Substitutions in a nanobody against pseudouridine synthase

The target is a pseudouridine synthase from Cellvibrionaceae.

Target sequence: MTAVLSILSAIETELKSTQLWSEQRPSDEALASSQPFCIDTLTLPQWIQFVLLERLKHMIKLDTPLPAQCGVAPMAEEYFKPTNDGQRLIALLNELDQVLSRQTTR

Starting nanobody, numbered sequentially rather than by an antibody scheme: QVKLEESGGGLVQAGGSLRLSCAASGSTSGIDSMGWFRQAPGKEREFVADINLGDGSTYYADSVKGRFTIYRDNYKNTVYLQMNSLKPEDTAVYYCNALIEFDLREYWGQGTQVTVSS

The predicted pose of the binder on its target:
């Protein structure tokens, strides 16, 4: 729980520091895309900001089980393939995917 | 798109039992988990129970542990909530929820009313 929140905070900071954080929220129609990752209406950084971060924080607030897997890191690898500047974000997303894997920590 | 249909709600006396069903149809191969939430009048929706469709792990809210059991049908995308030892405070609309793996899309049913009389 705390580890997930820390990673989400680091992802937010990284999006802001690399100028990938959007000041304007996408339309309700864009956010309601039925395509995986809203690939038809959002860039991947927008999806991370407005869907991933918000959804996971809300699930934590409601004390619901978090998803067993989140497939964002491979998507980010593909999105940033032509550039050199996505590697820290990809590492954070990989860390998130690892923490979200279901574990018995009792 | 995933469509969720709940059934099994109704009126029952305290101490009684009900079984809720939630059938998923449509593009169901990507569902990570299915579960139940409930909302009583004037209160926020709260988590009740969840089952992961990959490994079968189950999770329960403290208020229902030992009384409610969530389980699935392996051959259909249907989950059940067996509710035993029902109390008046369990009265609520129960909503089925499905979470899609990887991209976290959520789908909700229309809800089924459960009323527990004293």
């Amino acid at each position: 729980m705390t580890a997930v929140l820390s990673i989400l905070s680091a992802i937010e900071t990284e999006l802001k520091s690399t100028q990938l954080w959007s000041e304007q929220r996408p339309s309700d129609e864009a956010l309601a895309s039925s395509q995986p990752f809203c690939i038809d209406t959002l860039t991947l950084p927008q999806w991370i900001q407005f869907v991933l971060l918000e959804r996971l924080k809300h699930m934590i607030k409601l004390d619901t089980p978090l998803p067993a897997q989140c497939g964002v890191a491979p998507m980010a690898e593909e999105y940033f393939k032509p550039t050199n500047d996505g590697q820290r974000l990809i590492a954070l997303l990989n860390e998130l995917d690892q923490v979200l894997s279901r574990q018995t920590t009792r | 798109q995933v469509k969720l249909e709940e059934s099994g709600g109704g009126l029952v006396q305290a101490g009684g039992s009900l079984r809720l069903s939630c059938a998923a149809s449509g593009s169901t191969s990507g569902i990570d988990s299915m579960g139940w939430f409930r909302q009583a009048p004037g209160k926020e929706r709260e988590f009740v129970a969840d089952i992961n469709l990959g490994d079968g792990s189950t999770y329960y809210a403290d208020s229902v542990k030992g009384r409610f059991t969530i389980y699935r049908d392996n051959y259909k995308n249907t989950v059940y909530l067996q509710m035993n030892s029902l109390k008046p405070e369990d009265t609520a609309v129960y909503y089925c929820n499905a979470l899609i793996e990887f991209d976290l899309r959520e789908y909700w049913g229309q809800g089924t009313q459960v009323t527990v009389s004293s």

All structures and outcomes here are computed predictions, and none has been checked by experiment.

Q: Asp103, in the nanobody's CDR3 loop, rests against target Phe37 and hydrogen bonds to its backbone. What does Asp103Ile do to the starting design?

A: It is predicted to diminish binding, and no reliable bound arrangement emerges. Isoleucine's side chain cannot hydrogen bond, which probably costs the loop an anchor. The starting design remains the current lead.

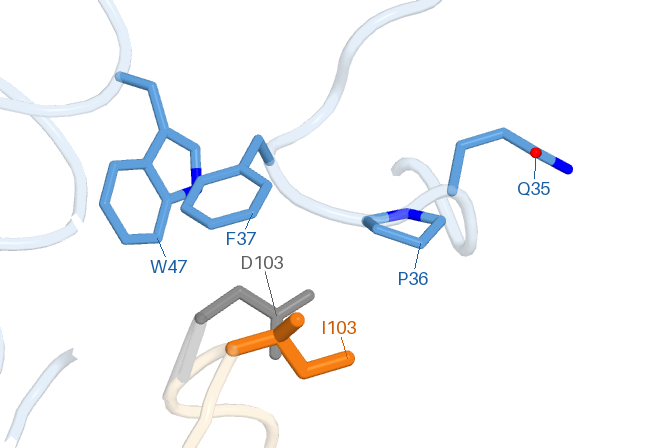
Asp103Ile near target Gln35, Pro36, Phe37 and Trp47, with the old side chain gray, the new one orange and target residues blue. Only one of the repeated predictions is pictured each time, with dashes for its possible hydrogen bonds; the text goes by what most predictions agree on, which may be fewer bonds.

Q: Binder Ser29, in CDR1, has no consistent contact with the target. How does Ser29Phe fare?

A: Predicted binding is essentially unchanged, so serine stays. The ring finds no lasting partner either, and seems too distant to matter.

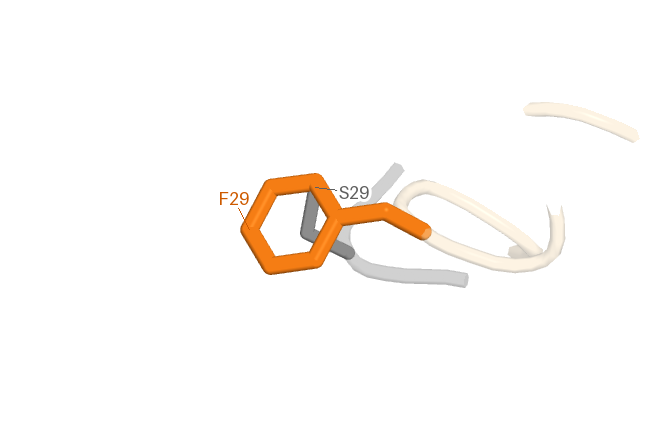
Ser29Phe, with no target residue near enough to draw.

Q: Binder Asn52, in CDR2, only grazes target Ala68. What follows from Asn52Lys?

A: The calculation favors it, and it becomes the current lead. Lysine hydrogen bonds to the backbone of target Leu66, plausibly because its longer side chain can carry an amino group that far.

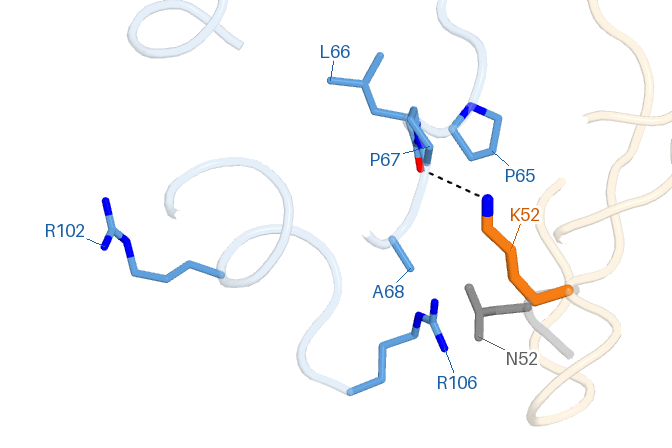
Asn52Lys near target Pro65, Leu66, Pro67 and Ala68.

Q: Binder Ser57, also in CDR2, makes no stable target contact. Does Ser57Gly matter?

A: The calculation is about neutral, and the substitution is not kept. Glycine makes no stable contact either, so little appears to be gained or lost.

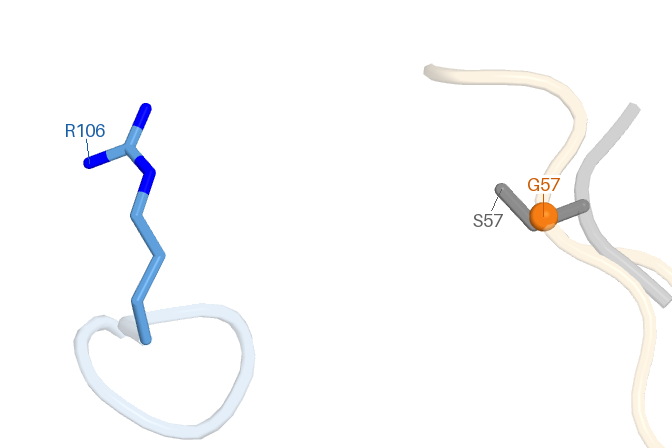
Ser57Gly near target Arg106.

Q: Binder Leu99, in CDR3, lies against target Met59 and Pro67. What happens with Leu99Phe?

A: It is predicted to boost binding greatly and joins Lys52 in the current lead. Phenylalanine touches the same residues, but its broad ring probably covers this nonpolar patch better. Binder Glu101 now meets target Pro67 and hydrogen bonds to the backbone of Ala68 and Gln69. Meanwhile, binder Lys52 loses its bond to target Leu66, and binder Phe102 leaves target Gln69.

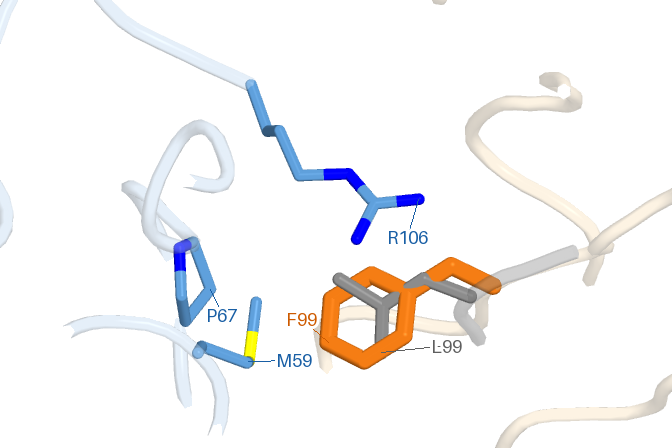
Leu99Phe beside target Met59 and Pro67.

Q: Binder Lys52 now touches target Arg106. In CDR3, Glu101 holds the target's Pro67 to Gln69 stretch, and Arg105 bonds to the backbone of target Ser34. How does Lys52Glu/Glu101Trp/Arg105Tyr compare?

- [PROBLEM TO WORK ON]:
Which of the lines in the material above contain "stable"? Copy each one out.

- [RESPONSE AREA]:
Q: Binder Ser57, also in CDR2, makes no stable target contact. Does Ser57Gly matter?
A: The calculation is about neutral, and the substitution is not kept. Glycine makes no stable contact either, so little appears to be gained or lost.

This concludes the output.